--- In FairfieldLife@yahoogroups.com, TurquoiseB <no_re...@...> wrote:
>
> Ah. I see my post worked exactly as intended.

How sad that he has to pretend he "intended" to
have me respond to that post. Anything to avoid
confronting his hypocrisy, I guess.

(Oh-oh, yes, he's the Great Pretender,
Adrift in a world of his own.
His need is such, he pretends too much...)

This is the fellow who insists over and over that
he DOESN'T GIVE A SHIT what anybody thinks of him.

(He seems to be what he's not, you see...)

Or hopes real hard that he does.

> THE CORRECTOR is out for the week.

Uh, Bar, sweetie, it's Friday. I was "out" for all
of about nine hours, not for "the week," sorry.

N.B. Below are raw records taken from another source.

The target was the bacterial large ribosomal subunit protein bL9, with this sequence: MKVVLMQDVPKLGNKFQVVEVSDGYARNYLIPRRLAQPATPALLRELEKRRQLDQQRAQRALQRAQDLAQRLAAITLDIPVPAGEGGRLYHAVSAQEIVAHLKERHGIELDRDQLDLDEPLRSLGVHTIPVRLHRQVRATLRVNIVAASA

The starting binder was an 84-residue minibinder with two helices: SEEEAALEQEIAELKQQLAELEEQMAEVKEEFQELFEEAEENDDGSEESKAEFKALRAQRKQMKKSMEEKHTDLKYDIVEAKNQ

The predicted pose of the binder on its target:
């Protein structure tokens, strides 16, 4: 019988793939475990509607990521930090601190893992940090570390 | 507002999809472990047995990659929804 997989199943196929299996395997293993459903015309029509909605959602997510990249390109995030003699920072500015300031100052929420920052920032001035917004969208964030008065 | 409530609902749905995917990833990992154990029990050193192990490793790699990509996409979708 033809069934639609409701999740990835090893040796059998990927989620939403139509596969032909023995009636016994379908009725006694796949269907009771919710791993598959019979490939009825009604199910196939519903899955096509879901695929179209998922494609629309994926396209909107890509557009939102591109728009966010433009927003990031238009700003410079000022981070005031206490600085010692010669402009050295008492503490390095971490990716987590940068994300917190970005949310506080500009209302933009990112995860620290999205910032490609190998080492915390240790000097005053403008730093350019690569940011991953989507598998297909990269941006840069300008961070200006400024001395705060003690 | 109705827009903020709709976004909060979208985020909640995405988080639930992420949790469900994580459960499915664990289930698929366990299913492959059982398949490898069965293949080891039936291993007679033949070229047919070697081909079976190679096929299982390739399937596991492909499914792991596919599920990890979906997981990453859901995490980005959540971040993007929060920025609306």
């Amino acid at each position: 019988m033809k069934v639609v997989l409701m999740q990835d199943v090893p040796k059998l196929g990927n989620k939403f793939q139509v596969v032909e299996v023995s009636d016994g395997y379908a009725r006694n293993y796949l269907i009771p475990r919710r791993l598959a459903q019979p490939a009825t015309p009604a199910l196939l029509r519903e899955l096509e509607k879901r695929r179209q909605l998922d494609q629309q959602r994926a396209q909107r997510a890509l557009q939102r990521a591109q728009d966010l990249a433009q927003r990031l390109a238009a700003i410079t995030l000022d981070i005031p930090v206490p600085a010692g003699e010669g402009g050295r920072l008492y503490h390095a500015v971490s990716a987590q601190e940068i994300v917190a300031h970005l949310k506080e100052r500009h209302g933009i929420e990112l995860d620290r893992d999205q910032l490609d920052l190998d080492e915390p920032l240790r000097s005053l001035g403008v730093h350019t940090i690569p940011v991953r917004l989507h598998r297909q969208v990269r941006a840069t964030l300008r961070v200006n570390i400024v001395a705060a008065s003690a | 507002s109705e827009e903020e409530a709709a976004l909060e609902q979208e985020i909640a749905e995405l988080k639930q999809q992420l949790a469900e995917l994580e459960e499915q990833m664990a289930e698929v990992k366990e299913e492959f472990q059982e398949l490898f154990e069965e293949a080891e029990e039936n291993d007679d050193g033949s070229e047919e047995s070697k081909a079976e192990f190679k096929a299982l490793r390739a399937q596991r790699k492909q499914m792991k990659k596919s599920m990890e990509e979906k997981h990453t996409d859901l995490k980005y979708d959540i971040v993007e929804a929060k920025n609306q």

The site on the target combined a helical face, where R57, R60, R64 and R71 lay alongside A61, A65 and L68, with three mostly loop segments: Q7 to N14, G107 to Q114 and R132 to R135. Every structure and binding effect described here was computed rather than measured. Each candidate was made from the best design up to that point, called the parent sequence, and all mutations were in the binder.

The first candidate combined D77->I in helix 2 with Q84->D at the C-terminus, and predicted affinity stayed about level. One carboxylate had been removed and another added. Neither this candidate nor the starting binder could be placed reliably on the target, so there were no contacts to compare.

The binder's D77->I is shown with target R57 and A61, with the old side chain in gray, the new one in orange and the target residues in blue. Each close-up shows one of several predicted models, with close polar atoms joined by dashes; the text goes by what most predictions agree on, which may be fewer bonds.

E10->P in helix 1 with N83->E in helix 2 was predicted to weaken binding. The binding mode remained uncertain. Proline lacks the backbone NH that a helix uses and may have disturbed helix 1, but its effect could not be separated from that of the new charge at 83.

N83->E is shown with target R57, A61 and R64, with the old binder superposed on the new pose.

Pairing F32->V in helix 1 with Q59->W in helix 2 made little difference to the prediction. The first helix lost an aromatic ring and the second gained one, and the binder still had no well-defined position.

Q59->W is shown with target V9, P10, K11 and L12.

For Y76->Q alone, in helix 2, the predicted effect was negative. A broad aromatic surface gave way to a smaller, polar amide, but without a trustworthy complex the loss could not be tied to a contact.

> She's so predictable.  :-)

<snicker>

*I'm* predictable??


--- In FairfieldLife@yahoogroups.com, "authfriend" <jst...@...> wrote:
>
> --- In FairfieldLife@yahoogroups.com, TurquoiseB <no_reply@> wrote:
> <snip>
> > Why is it so impossible for you to deal with someone who
> > believes differently than you do without treating them
> > as an inferior who is "missing" something you are not?
>
> The more interesting question is why Barry imagines
> Buck does this while he, Barry, virtuously does not.
>
> Just a few of many examples from his exchange with Lurk:
>
> "I don't think you *do* see, however clear I was trying
> to be."
>
> "It's all an exercise in some human trying to feel less lost
> in a random universe by convincing himself that he
> "understands" something that cannot be understood or
> can 'explain' the unexplainable. It's ego, dude. Hubris.
> Ants trying to figure out the Space Shuttle."
>
> "If thought stops but awareness does not, that is 'best
> described' as 'thought stopping without awareness stopping,'
> NOT by 'I merged with the quantum field of all
> possibilities' or some other such guff. I am surprised you
> would even suggest such a thing."
>
> "Many of my experiences are more similar in their effects
> and in their subjective experience to the Harry Potter
> books than to quantum physics. Should I then refer to
> them using terminology from the Harry Potter books. That
> *IS* the case you seem to be making."
>
> "While I understand that some derive a sense of fun or
> play from trying to convince themselves that they
> 'understand' or can 'explain' such mysteries, I regard
> such claims as delusional, ego-bound, and dishonest if
> not preceded by a caveat emptor such as mine."